WORK TO COMPLETE – Using the data below, return the stretch from the line that contains "The H:Leu56→Arg variant" through the line that contains "H:Leu56→Arg, with the", both included, exactly as it stands and nothing beyond it.

INFORMATION SUPPLIED –
+ + + +
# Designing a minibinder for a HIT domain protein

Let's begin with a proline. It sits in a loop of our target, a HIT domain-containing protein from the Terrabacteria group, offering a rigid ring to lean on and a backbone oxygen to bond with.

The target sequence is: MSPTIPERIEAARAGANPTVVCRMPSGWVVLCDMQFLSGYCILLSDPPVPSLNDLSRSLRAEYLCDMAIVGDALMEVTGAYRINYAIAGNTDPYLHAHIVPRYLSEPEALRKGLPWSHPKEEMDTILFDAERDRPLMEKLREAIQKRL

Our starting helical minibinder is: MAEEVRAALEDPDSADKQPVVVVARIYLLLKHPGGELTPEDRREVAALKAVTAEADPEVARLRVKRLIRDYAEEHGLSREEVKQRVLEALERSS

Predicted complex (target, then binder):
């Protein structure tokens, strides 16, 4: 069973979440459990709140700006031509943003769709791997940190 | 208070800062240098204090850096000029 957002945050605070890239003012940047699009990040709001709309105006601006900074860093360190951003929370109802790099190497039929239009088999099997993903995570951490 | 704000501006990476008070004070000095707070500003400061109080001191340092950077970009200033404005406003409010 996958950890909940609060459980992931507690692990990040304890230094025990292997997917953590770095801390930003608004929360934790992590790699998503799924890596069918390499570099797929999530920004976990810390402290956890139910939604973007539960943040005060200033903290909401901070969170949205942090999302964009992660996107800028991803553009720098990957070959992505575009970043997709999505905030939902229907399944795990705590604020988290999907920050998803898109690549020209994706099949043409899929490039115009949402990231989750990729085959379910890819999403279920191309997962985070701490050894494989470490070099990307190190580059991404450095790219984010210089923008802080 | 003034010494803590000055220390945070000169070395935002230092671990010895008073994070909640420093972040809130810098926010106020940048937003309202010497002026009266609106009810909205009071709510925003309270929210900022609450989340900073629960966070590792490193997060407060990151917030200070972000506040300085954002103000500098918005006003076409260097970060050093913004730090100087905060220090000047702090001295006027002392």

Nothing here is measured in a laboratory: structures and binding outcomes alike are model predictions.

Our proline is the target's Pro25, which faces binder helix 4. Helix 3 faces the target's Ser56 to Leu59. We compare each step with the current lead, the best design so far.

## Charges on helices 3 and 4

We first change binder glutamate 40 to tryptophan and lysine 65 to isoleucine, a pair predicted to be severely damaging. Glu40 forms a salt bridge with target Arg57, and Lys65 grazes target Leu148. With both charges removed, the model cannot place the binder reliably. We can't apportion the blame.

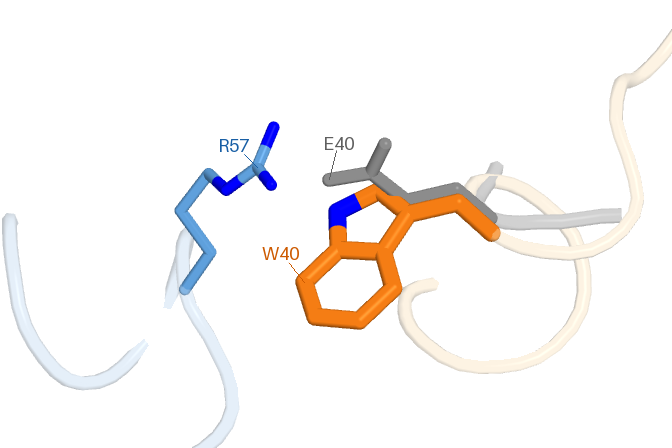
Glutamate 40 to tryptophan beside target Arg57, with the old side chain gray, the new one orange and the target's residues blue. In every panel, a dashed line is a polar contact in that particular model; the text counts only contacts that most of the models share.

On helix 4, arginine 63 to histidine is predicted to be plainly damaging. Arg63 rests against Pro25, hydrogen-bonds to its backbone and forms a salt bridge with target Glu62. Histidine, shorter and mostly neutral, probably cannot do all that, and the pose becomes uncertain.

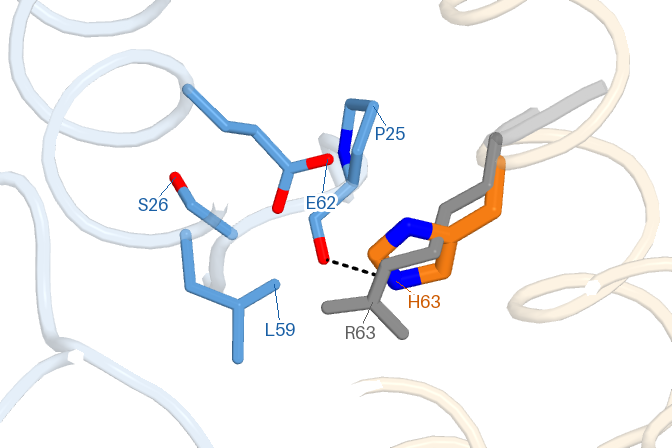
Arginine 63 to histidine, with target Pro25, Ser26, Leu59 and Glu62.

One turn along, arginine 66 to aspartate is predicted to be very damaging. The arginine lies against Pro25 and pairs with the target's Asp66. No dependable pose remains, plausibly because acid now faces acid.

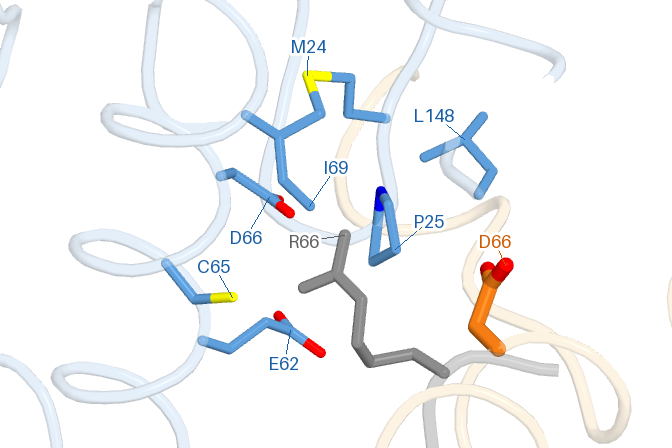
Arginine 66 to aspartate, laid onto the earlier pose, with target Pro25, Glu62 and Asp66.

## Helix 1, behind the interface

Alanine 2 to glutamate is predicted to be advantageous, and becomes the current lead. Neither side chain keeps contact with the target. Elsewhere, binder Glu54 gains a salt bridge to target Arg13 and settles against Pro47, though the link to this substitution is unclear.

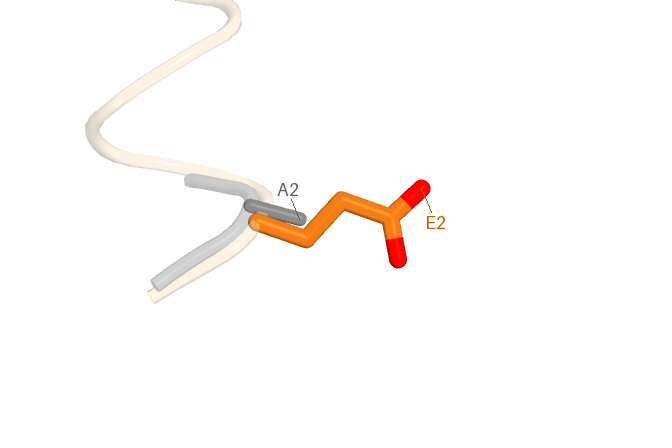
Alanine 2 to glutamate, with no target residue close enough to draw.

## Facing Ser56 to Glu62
+ + + +
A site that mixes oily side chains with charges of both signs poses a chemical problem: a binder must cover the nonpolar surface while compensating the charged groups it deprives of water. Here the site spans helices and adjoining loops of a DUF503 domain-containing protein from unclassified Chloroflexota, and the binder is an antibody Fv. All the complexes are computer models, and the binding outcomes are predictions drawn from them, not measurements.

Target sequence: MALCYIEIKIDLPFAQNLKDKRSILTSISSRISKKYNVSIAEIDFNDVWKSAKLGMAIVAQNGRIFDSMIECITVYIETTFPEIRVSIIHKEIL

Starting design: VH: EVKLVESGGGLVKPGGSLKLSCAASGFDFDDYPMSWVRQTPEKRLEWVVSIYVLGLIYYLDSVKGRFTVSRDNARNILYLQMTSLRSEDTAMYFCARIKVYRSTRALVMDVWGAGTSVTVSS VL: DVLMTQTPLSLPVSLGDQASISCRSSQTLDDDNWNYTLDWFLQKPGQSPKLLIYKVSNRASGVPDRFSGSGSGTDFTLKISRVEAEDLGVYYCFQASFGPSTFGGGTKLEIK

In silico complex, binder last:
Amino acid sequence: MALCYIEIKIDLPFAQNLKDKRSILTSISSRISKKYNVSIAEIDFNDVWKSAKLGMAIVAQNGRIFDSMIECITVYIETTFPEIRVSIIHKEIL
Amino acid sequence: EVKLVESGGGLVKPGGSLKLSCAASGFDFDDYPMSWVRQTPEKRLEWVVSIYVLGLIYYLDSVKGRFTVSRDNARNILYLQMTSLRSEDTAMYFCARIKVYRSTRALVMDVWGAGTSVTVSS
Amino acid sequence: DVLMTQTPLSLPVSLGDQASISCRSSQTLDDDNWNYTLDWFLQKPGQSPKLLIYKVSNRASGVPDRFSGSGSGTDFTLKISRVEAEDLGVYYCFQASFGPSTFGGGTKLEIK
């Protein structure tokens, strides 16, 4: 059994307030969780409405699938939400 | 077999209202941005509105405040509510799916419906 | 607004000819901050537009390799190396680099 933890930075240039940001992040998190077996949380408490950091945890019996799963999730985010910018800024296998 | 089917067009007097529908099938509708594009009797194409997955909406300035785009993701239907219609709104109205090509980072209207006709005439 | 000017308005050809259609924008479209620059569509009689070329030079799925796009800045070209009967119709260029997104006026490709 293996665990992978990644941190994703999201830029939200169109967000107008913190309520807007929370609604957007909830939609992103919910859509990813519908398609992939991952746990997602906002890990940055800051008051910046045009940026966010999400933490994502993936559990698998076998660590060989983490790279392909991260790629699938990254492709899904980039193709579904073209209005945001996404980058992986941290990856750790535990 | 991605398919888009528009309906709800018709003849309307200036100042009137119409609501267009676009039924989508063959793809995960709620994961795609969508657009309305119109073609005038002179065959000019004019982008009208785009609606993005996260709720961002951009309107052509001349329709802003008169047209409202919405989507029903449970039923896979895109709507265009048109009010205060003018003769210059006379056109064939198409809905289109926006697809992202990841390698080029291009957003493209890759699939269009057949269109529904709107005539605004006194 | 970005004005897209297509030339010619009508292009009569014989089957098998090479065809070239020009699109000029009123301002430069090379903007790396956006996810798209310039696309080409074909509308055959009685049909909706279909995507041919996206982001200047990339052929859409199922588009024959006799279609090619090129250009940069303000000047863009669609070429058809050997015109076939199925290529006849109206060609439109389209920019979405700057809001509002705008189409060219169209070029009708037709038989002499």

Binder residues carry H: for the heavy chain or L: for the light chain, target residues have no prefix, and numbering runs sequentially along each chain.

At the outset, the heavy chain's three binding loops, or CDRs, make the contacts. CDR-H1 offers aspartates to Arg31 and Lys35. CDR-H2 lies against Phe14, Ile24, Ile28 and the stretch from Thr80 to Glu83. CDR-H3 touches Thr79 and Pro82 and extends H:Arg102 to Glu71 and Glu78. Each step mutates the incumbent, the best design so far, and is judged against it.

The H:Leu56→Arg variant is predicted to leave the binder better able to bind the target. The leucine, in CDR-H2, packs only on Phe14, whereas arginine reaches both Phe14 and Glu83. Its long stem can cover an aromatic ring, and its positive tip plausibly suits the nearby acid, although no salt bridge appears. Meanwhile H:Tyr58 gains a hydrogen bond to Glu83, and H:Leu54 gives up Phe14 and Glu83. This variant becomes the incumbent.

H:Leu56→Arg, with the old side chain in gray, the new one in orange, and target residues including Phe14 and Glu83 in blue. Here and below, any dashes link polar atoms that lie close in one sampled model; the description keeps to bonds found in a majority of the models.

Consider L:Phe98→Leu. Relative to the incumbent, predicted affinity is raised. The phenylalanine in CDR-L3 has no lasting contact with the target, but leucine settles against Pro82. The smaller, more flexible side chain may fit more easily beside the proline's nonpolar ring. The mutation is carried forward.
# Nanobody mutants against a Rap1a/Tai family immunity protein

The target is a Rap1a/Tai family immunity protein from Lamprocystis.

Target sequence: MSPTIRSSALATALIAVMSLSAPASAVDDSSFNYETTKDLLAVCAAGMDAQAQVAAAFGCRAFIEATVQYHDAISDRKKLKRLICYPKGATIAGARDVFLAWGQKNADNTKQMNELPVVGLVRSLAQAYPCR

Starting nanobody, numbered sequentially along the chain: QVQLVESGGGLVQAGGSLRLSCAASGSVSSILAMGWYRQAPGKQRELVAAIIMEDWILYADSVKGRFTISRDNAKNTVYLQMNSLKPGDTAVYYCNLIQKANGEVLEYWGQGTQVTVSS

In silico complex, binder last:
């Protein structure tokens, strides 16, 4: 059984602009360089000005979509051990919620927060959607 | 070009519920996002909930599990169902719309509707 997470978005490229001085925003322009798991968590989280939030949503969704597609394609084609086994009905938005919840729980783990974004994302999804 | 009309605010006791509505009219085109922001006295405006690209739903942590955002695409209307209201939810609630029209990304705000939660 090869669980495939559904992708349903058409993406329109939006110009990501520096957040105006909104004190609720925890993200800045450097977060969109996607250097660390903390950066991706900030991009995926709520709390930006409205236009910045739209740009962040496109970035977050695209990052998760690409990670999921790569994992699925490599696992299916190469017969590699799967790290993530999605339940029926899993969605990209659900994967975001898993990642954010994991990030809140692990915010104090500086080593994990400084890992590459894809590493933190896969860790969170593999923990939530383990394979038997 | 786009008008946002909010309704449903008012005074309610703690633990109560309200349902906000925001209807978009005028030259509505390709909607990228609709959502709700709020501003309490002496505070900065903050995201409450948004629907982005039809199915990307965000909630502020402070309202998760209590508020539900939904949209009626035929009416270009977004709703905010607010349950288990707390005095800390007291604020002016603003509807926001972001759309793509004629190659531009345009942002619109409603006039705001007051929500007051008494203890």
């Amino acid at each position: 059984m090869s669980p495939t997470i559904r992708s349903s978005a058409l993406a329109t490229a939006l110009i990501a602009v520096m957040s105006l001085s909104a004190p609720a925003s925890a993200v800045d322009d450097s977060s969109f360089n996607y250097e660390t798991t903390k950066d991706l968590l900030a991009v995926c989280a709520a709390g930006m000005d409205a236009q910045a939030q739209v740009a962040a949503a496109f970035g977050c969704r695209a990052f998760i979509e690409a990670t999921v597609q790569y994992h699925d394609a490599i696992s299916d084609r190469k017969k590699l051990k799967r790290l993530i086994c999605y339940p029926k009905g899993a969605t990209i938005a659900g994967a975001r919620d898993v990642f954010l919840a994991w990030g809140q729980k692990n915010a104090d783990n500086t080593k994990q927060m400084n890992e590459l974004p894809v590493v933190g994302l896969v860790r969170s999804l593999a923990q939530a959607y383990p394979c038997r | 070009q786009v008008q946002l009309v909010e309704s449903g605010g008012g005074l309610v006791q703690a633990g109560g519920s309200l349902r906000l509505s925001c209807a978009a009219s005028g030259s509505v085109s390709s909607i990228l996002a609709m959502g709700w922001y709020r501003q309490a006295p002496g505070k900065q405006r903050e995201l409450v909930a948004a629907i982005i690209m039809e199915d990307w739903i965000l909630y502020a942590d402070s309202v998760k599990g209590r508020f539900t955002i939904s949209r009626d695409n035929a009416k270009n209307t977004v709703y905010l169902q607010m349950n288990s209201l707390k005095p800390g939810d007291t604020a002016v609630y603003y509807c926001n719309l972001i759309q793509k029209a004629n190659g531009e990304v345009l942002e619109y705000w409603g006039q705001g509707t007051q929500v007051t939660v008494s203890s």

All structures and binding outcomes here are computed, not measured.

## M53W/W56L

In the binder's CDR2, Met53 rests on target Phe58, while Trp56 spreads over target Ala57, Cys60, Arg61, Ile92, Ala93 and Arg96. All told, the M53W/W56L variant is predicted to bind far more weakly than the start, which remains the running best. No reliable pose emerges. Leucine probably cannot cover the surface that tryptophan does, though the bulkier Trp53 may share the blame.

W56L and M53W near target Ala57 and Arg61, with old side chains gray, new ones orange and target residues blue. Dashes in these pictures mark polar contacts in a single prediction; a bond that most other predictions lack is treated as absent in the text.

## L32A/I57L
+ + + +
SOLVED EXERCISE –
The H:Leu56→Arg variant is predicted to leave the binder better able to bind the target. The leucine, in CDR-H2, packs only on Phe14, whereas arginine reaches both Phe14 and Glu83. Its long stem can cover an aromatic ring, and its positive tip plausibly suits the nearby acid, although no salt bridge appears. Meanwhile H:Tyr58 gains a hydrogen bond to Glu83, and H:Leu54 gives up Phe14 and Glu83. This variant becomes the incumbent.

H:Leu56→Arg, with the old side chain in gray, the new one in orange, and target residues including Phe14 and Glu83 in blue. Here and below, any dashes link polar atoms that lie close in one sampled model; the description keeps to bonds found in a majority of the models.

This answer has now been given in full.